Task to complete » With the pictures excluded, reproduce all of the data exactly.

Stored data entries »
▼

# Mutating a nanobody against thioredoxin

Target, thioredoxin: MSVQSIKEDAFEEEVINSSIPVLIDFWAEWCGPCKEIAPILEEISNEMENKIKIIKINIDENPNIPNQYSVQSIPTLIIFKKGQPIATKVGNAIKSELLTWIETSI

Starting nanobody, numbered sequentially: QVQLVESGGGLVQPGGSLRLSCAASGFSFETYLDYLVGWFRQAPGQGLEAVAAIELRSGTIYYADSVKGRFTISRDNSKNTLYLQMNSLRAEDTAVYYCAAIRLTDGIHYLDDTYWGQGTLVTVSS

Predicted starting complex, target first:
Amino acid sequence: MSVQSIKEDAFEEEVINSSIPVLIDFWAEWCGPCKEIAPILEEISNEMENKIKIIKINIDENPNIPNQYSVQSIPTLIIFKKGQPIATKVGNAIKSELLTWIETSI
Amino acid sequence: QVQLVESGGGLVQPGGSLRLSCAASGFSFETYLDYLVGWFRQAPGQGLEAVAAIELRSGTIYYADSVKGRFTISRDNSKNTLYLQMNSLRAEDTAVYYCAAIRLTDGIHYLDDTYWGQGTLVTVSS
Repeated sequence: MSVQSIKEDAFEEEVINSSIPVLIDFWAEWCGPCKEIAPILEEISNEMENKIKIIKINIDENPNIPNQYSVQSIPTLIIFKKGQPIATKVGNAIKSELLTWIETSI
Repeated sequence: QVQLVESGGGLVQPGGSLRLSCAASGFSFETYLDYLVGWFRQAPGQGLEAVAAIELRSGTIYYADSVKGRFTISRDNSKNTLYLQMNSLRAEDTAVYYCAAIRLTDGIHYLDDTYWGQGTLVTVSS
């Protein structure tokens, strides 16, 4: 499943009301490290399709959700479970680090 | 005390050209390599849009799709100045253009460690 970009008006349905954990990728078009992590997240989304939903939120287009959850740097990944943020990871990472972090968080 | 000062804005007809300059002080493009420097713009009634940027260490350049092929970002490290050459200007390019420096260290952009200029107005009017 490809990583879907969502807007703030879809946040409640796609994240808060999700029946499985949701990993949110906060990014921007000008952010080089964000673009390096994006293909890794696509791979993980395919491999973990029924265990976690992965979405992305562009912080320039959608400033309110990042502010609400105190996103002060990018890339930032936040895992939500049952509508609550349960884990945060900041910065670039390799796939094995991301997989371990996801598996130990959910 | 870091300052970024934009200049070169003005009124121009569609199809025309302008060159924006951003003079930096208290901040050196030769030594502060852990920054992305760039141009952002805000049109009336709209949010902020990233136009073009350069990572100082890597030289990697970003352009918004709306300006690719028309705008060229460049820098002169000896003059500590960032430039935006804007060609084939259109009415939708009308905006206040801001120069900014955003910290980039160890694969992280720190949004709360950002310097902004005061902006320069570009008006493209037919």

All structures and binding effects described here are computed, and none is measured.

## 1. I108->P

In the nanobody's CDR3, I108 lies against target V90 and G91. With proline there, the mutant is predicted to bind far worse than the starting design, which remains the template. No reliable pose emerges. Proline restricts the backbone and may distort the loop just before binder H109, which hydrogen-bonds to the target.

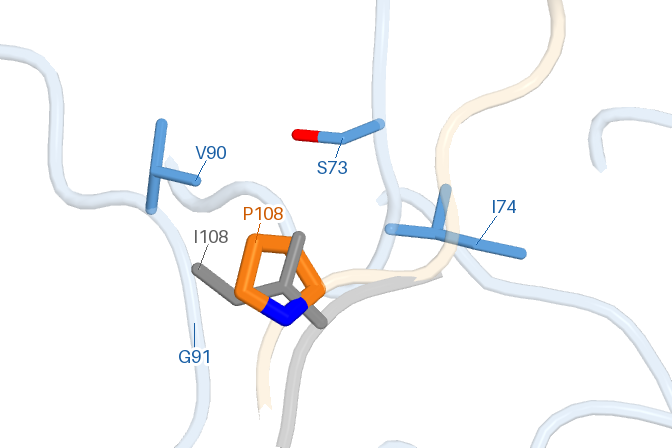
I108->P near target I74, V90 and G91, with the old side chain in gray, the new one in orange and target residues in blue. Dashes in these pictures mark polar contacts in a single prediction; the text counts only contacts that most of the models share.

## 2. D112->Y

▲

Final answer »
# Mutating a nanobody against thioredoxin

Target, thioredoxin: MSVQSIKEDAFEEEVINSSIPVLIDFWAEWCGPCKEIAPILEEISNEMENKIKIIKINIDENPNIPNQYSVQSIPTLIIFKKGQPIATKVGNAIKSELLTWIETSI

Starting nanobody, numbered sequentially: QVQLVESGGGLVQPGGSLRLSCAASGFSFETYLDYLVGWFRQAPGQGLEAVAAIELRSGTIYYADSVKGRFTISRDNSKNTLYLQMNSLRAEDTAVYYCAAIRLTDGIHYLDDTYWGQGTLVTVSS

Predicted starting complex, target first:
Amino acid sequence: MSVQSIKEDAFEEEVINSSIPVLIDFWAEWCGPCKEIAPILEEISNEMENKIKIIKINIDENPNIPNQYSVQSIPTLIIFKKGQPIATKVGNAIKSELLTWIETSI
Amino acid sequence: QVQLVESGGGLVQPGGSLRLSCAASGFSFETYLDYLVGWFRQAPGQGLEAVAAIELRSGTIYYADSVKGRFTISRDNSKNTLYLQMNSLRAEDTAVYYCAAIRLTDGIHYLDDTYWGQGTLVTVSS
Repeated sequence: MSVQSIKEDAFEEEVINSSIPVLIDFWAEWCGPCKEIAPILEEISNEMENKIKIIKINIDENPNIPNQYSVQSIPTLIIFKKGQPIATKVGNAIKSELLTWIETSI
Repeated sequence: QVQLVESGGGLVQPGGSLRLSCAASGFSFETYLDYLVGWFRQAPGQGLEAVAAIELRSGTIYYADSVKGRFTISRDNSKNTLYLQMNSLRAEDTAVYYCAAIRLTDGIHYLDDTYWGQGTLVTVSS
């Protein structure tokens, strides 16, 4: 499943009301490290399709959700479970680090 | 005390050209390599849009799709100045253009460690 970009008006349905954990990728078009992590997240989304939903939120287009959850740097990944943020990871990472972090968080 | 000062804005007809300059002080493009420097713009009634940027260490350049092929970002490290050459200007390019420096260290952009200029107005009017 490809990583879907969502807007703030879809946040409640796609994240808060999700029946499985949701990993949110906060990014921007000008952010080089964000673009390096994006293909890794696509791979993980395919491999973990029924265990976690992965979405992305562009912080320039959608400033309110990042502010609400105190996103002060990018890339930032936040895992939500049952509508609550349960884990945060900041910065670039390799796939094995991301997989371990996801598996130990959910 | 870091300052970024934009200049070169003005009124121009569609199809025309302008060159924006951003003079930096208290901040050196030769030594502060852990920054992305760039141009952002805000049109009336709209949010902020990233136009073009350069990572100082890597030289990697970003352009918004709306300006690719028309705008060229460049820098002169000896003059500590960032430039935006804007060609084939259109009415939708009308905006206040801001120069900014955003910290980039160890694969992280720190949004709360950002310097902004005061902006320069570009008006493209037919």

All structures and binding effects described here are computed, and none is measured.

## 1. I108->P

In the nanobody's CDR3, I108 lies against target V90 and G91. With proline there, the mutant is predicted to bind far worse than the starting design, which remains the template. No reliable pose emerges. Proline restricts the backbone and may distort the loop just before binder H109, which hydrogen-bonds to the target.

I108->P near target I74, V90 and G91, with the old side chain in gray, the new one in orange and target residues in blue. Dashes in these pictures mark polar contacts in a single prediction; the text counts only contacts that most of the models share.

## 2. D112->Y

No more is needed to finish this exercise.